Кто не видел Франции до 18 брюмера и после, тот и представить себе не может, какие опустошения произвела в ней революция. Это значит: тот не может себе и представить, что сделал Бонапарт для Франции.
Казна пуста; солдатам не платят жалованья, не кормят их и не одевают; все дороги разрушены; ни по одному мосту проехать нельзя без опасения провалиться; реки и каналы перестали быть судоходными; общественные здания и памятники рушатся; церкви заперты; колокола безмолвны; поля запустели; всюду разбой, нищета и голод. Так до 18 брюмера, а после: «государство выходит из хаоса» (Мармон). «Все начинается сразу и идет с быстротой одинаковой: законодательство, администрация, финансы, торговля, пути сообщения, армия, флот, земледелие, промышленность, науки, искусства – все возникает, расцветает внезапно, как по волшебному мановению» (Паскье). – «В этой голове больше знания, и в этих двух годах больше великих дел, чем в целой династии французских королей», – говорит о Бонапарте член Государственного совета Редерер. «Вот уже почти год, как я управляю, – говорит сам Бонапарт. – Я закрыл Манеж (якобинский притон), отразил неприятеля, привел в порядок финансы, восстановил порядок в администрации и не пролил ни одной капли крови». И потом, уже проливая кровь, будет помнить, что слава мира больше, чем слава войны. «Я огорчен тем, что принужден жить в лагерях и что это отвлекает меня от главного предмета моих забот, главной потребности моего сердца – хорошей и прочной организации всего, что относится к банкам, мануфактуре и коммерции», – пишет он министру финансов в 1805 году.

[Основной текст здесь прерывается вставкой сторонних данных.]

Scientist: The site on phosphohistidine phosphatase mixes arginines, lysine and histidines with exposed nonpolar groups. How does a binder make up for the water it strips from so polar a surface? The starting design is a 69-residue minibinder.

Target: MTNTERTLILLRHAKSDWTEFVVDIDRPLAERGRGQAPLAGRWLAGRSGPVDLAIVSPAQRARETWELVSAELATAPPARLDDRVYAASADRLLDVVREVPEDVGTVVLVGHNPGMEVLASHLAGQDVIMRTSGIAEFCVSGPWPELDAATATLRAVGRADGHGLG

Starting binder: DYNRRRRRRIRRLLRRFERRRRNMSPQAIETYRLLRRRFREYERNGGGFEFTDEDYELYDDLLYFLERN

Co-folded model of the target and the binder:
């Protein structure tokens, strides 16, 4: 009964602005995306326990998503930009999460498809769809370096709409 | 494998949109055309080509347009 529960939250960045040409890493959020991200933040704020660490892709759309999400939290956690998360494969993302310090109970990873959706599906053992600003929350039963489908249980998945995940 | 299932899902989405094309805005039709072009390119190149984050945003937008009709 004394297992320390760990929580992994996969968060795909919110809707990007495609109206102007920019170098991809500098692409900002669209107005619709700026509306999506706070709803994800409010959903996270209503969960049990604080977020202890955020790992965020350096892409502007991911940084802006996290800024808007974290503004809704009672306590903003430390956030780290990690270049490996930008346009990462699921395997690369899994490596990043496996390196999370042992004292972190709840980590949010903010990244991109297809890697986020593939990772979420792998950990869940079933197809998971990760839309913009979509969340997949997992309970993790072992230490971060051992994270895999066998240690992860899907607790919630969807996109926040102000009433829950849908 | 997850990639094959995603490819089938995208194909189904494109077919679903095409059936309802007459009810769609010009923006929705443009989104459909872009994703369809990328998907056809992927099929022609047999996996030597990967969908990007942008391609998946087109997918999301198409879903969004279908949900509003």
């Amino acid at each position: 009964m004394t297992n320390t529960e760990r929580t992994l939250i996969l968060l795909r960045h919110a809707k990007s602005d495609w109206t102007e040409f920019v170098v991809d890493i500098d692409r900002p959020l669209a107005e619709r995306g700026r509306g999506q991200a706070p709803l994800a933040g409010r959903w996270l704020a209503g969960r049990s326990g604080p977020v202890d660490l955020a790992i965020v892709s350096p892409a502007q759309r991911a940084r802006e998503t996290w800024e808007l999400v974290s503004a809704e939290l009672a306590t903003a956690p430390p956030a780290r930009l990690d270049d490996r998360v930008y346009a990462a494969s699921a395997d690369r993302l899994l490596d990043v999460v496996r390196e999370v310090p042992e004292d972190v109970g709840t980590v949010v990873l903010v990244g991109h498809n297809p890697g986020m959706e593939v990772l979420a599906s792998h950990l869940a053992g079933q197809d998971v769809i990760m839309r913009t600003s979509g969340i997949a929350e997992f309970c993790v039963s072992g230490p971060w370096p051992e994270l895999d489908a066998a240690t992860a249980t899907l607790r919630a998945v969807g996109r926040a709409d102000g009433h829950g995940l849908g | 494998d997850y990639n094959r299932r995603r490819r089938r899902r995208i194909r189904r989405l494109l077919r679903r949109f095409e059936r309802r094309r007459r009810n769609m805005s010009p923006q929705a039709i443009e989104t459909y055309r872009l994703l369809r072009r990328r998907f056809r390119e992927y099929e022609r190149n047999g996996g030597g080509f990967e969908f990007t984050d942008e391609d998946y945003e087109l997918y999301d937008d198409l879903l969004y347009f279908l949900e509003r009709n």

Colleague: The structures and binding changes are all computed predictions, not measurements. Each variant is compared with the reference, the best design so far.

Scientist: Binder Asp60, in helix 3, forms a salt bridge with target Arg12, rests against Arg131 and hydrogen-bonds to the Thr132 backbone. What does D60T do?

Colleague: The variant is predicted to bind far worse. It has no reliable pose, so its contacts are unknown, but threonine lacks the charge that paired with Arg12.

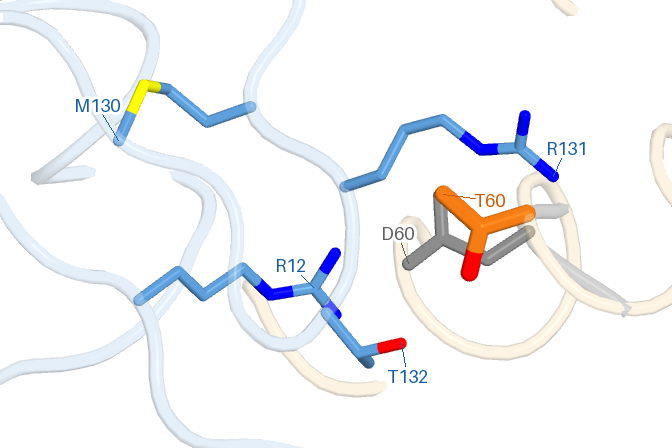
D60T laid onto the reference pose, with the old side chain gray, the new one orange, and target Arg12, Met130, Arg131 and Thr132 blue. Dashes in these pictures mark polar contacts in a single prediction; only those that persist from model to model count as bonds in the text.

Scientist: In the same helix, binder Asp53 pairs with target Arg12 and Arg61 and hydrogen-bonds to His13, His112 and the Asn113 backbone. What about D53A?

Еще в Итальянской кампании, хотя, по слову Талейрана, «возвышенный Оссиан уносит его от земли», Бонапарт знает, что поставщикам за мясо платят десять су, а на рынке оно стоит пять. Тот же бог Демиург – в солнцах и в атомах.
Как бы чудом все живые ткани страны восстанавливаются, все раны затягиваются. «Франция испытывает чувство выздоровления, и врач – Бонапарт» (Вандаль).
«Вера в будущее, безграничная надежда – таково было следствие переворота 18 брюмера», – говорит один современник. «Счастье, с которым Франция выходила из войны, не могло бы себе представить даже самое пылкое воображение», – говорит другой. Это и было счастье Золотого века.
«Вдруг все изменилось так, что революционные события, кажется, отодвинулись лет на двадцать и следы их сглаживаются с каждым днем, – пишет префект одного департамента министру внутренних дел. – Видно, как души людей проясняются, сердца открываются надежде и снова начинают любить… Только два дня Революции помнит народ: 14 июля и 18 брюмера, а всё, что между ними, забыто». Забыто в «солнце Мессидора», в счастье Золотого века.